== Data extracts ==
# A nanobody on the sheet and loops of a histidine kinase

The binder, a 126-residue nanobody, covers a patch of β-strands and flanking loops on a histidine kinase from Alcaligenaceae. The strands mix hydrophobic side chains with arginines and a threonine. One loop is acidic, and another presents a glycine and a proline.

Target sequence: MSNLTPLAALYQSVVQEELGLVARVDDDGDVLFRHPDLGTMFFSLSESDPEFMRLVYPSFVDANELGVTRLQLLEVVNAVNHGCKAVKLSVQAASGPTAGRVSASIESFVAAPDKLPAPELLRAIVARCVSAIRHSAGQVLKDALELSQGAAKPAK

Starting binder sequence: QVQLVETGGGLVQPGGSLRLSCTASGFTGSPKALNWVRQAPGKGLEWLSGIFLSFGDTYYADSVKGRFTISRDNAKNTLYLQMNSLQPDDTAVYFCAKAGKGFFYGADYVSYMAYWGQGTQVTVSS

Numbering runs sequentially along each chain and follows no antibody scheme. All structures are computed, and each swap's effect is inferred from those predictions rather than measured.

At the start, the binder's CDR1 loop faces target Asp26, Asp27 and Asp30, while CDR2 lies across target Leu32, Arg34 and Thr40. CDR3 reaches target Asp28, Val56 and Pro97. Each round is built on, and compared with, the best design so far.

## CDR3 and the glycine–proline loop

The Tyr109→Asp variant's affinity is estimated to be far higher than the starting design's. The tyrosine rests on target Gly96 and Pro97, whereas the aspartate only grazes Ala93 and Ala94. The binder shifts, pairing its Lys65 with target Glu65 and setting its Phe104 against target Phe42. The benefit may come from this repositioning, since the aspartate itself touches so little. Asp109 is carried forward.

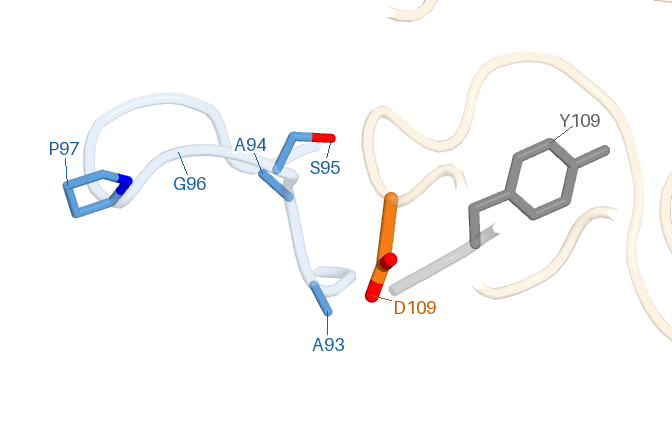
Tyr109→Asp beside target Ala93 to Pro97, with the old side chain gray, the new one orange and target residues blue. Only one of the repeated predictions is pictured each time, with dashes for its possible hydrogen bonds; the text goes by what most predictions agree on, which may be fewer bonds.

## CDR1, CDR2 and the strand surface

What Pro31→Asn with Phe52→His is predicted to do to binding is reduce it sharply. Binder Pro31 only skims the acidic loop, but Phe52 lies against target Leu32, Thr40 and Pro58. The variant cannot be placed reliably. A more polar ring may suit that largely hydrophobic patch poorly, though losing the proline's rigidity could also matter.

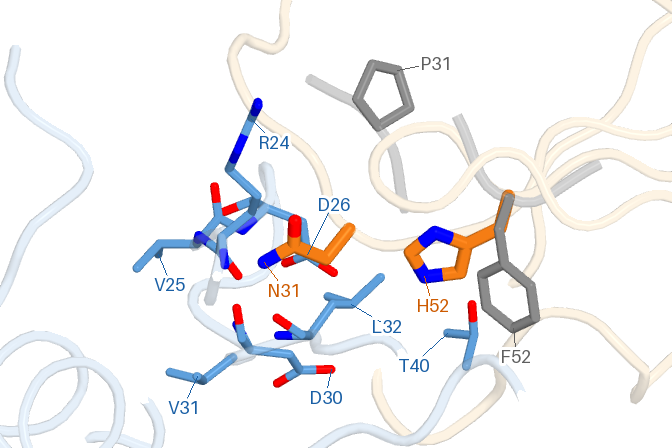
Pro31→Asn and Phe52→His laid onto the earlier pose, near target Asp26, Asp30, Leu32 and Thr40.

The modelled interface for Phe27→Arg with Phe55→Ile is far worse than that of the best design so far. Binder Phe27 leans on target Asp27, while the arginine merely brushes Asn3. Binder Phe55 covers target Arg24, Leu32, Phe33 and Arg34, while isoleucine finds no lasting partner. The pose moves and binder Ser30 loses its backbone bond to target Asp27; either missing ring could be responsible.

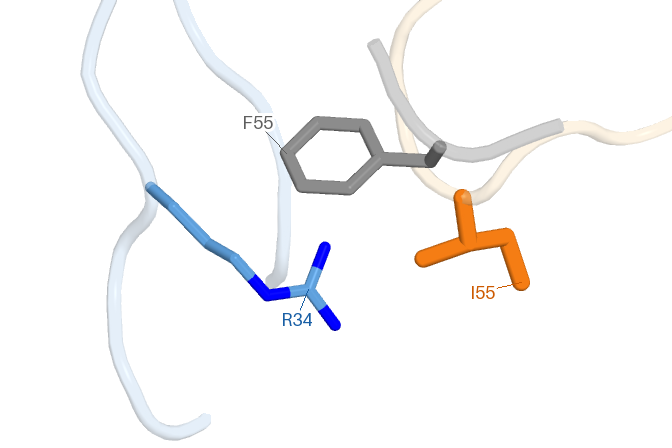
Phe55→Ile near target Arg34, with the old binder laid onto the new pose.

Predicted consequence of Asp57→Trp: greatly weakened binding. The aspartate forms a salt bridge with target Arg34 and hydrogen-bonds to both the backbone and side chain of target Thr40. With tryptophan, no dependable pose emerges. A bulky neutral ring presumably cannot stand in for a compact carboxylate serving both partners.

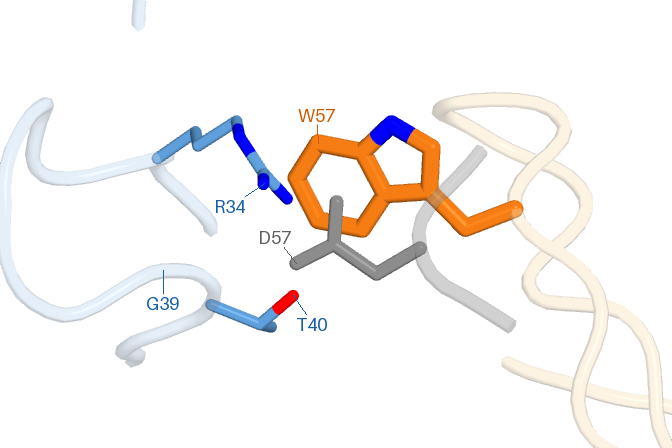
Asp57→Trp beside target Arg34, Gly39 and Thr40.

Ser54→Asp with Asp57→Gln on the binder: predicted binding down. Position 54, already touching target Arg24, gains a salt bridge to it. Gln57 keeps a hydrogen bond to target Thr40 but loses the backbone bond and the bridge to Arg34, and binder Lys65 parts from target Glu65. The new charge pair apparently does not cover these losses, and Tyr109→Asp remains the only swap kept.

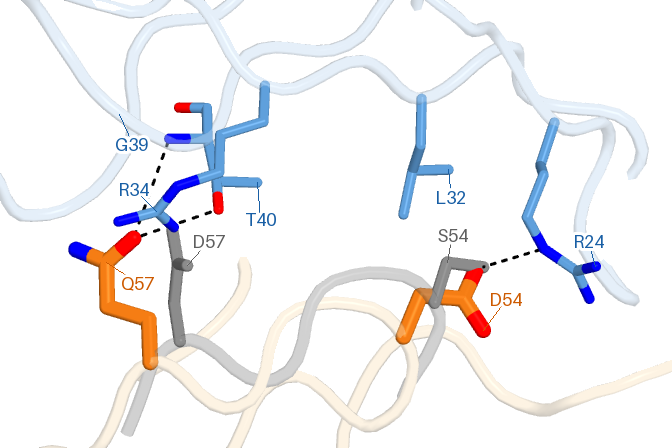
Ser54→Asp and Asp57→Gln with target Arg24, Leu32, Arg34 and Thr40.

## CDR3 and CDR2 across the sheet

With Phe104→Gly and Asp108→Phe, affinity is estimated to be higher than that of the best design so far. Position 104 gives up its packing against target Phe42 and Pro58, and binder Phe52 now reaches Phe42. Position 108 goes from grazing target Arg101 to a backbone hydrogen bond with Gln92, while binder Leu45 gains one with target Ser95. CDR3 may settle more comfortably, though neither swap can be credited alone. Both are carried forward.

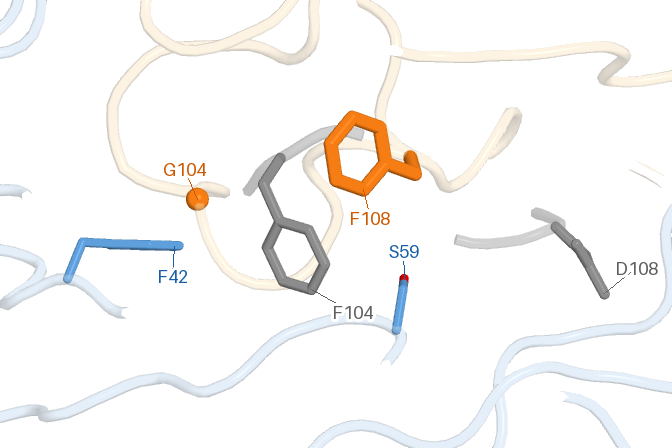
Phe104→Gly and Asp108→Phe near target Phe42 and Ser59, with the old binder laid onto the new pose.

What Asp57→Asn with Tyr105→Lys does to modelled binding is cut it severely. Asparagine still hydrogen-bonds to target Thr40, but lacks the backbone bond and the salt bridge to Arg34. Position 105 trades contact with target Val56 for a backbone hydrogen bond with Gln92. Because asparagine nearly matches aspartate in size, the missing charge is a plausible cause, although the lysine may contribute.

== Work to be completed ==
After locating "## CDR1, CDR2 and the strand surface" and "## CDR3 and CDR2 across the sheet" in the records above, return exactly the line holding each one and every line between them; leave out the pictures.

== Output of the task ==
## CDR1, CDR2 and the strand surface

What Pro31→Asn with Phe52→His is predicted to do to binding is reduce it sharply. Binder Pro31 only skims the acidic loop, but Phe52 lies against target Leu32, Thr40 and Pro58. The variant cannot be placed reliably. A more polar ring may suit that largely hydrophobic patch poorly, though losing the proline's rigidity could also matter.

Pro31→Asn and Phe52→His laid onto the earlier pose, near target Asp26, Asp30, Leu32 and Thr40.

The modelled interface for Phe27→Arg with Phe55→Ile is far worse than that of the best design so far. Binder Phe27 leans on target Asp27, while the arginine merely brushes Asn3. Binder Phe55 covers target Arg24, Leu32, Phe33 and Arg34, while isoleucine finds no lasting partner. The pose moves and binder Ser30 loses its backbone bond to target Asp27; either missing ring could be responsible.

Phe55→Ile near target Arg34, with the old binder laid onto the new pose.

Predicted consequence of Asp57→Trp: greatly weakened binding. The aspartate forms a salt bridge with target Arg34 and hydrogen-bonds to both the backbone and side chain of target Thr40. With tryptophan, no dependable pose emerges. A bulky neutral ring presumably cannot stand in for a compact carboxylate serving both partners.

Asp57→Trp beside target Arg34, Gly39 and Thr40.

Ser54→Asp with Asp57→Gln on the binder: predicted binding down. Position 54, already touching target Arg24, gains a salt bridge to it. Gln57 keeps a hydrogen bond to target Thr40 but loses the backbone bond and the bridge to Arg34, and binder Lys65 parts from target Glu65. The new charge pair apparently does not cover these losses, and Tyr109→Asp remains the only swap kept.

Ser54→Asp and Asp57→Gln with target Arg24, Leu32, Arg34 and Thr40.

## CDR3 and CDR2 across the sheet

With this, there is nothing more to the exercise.